_What the task asks_: Using the records that appear below, write out exactly the lines from the one with "Engineer: What does F105Y do in CDR3?" through the one with "Analyst: The predicted", keeping both end lines.

_The input_:
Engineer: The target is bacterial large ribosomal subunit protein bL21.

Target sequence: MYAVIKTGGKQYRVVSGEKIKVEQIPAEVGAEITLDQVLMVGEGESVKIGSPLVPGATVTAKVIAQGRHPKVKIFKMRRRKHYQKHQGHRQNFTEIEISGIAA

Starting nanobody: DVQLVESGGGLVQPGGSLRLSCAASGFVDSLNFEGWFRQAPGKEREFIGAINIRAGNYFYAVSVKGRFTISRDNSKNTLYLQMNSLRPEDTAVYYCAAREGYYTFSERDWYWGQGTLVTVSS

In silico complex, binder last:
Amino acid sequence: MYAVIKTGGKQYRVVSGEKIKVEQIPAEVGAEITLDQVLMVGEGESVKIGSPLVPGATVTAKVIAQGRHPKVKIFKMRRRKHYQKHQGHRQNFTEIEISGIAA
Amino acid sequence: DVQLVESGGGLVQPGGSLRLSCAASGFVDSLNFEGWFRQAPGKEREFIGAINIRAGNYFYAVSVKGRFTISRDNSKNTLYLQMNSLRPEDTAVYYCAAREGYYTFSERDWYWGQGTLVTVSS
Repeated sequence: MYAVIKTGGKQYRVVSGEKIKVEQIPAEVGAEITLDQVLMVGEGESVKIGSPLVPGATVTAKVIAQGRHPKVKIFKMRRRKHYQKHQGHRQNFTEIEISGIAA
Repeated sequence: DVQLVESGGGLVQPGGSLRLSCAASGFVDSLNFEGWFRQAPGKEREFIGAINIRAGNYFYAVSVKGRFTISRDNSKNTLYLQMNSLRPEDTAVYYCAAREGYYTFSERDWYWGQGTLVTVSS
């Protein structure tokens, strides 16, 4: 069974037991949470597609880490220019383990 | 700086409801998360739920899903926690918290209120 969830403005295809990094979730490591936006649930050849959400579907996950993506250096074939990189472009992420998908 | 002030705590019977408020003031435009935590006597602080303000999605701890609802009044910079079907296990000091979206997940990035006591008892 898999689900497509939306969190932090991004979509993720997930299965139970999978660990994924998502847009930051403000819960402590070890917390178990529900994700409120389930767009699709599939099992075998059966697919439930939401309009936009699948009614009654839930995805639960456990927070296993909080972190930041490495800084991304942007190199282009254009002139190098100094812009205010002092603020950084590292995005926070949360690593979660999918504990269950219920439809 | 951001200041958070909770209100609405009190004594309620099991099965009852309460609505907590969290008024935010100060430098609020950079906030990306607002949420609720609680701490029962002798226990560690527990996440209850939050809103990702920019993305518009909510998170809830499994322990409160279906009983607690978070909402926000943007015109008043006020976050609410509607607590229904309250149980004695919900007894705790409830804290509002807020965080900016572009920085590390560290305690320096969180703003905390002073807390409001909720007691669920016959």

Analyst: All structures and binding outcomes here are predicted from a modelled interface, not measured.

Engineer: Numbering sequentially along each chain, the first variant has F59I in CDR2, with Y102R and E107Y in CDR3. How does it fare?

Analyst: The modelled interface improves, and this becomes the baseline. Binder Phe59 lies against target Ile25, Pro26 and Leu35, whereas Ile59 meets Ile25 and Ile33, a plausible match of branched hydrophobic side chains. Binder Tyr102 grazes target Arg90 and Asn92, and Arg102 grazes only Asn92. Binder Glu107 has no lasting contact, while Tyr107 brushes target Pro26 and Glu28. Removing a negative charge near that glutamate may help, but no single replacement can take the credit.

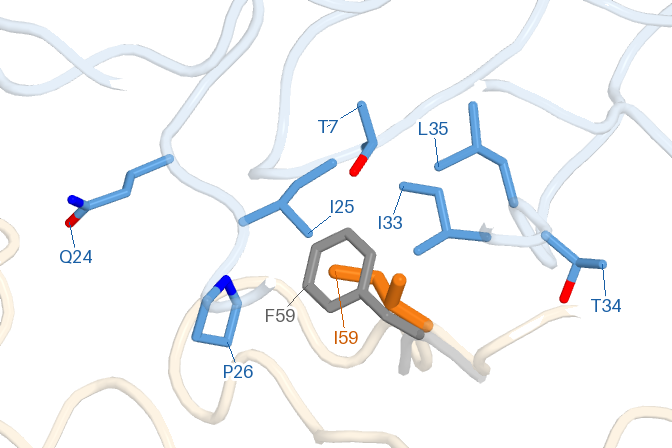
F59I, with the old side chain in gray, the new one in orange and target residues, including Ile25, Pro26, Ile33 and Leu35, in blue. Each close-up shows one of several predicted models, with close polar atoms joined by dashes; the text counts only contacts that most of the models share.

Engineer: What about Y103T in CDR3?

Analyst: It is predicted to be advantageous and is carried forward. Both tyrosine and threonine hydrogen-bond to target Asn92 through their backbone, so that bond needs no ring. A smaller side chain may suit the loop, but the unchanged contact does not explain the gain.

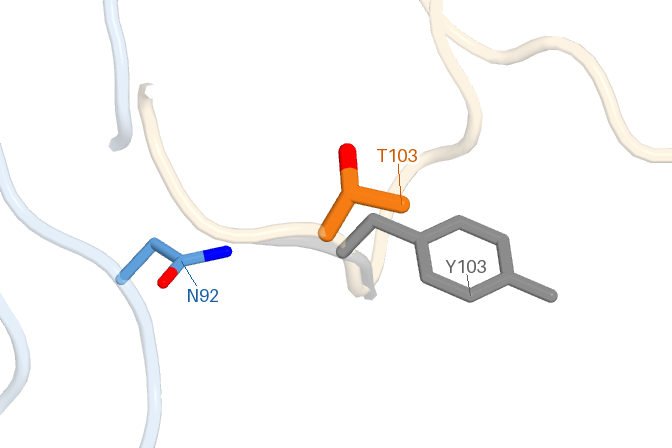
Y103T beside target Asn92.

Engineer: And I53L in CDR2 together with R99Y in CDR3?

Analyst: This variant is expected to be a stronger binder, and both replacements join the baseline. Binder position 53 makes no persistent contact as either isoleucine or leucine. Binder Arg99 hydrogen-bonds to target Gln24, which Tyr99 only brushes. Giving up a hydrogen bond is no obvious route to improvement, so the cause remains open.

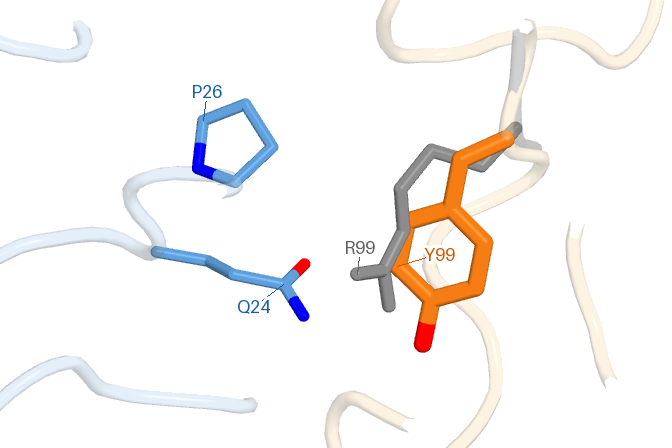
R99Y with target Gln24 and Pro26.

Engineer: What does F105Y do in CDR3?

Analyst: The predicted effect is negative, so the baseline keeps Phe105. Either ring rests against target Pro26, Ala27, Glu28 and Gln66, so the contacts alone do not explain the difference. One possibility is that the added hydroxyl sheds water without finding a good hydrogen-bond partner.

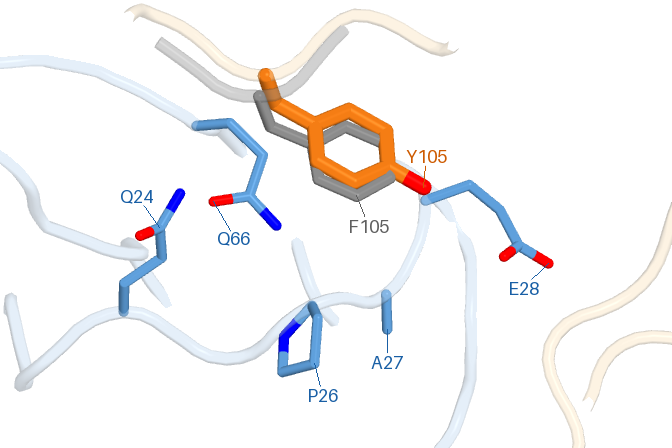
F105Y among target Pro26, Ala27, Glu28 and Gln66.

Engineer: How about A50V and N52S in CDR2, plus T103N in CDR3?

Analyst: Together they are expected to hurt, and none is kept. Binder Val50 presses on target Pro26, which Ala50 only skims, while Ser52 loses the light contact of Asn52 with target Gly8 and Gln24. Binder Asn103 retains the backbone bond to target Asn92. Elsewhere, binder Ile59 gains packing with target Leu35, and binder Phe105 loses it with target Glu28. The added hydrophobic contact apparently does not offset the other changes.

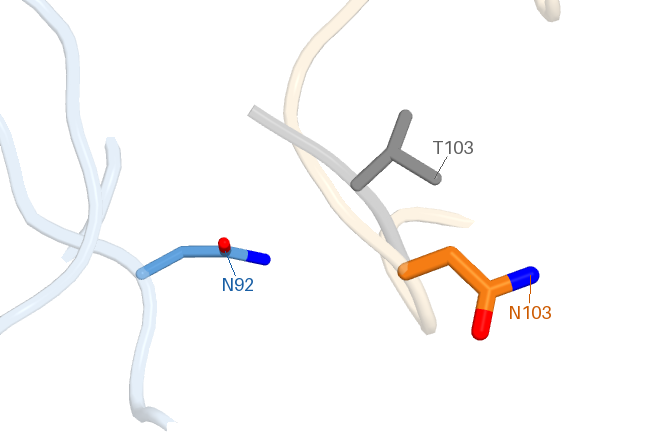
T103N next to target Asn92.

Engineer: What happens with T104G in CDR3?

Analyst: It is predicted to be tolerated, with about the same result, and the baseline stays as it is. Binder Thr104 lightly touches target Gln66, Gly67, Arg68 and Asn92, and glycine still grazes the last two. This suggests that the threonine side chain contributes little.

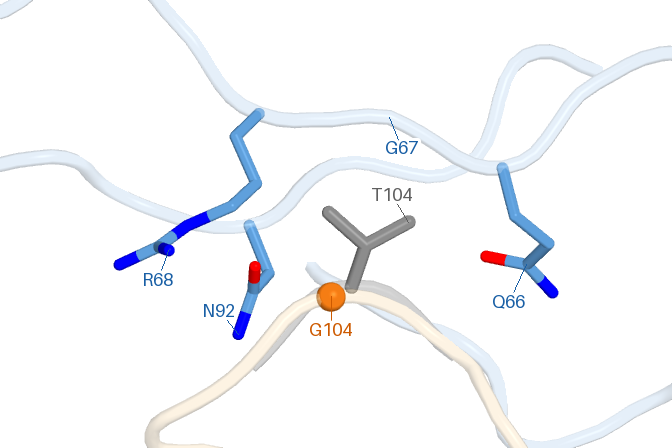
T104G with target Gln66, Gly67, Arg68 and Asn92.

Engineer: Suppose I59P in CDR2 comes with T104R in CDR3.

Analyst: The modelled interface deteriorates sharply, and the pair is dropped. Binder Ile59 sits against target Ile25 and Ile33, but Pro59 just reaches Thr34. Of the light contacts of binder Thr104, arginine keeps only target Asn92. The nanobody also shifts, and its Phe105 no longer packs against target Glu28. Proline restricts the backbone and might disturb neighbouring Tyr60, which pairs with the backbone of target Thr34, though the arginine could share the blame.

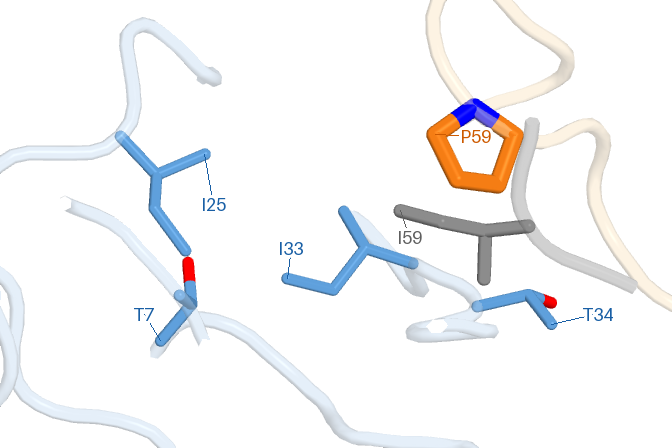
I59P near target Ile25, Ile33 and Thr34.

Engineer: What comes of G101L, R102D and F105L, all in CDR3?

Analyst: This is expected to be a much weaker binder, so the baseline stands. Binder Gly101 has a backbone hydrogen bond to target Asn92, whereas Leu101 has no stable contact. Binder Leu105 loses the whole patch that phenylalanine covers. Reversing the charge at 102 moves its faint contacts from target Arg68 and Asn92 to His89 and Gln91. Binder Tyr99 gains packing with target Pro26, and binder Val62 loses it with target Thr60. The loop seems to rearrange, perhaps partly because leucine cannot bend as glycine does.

_Response area_:
Engineer: What does F105Y do in CDR3?

Analyst: The predicted effect is negative, so the baseline keeps Phe105. Either ring rests against target Pro26, Ala27, Glu28 and Gln66, so the contacts alone do not explain the difference. One possibility is that the added hydroxyl sheds water without finding a good hydrogen-bond partner.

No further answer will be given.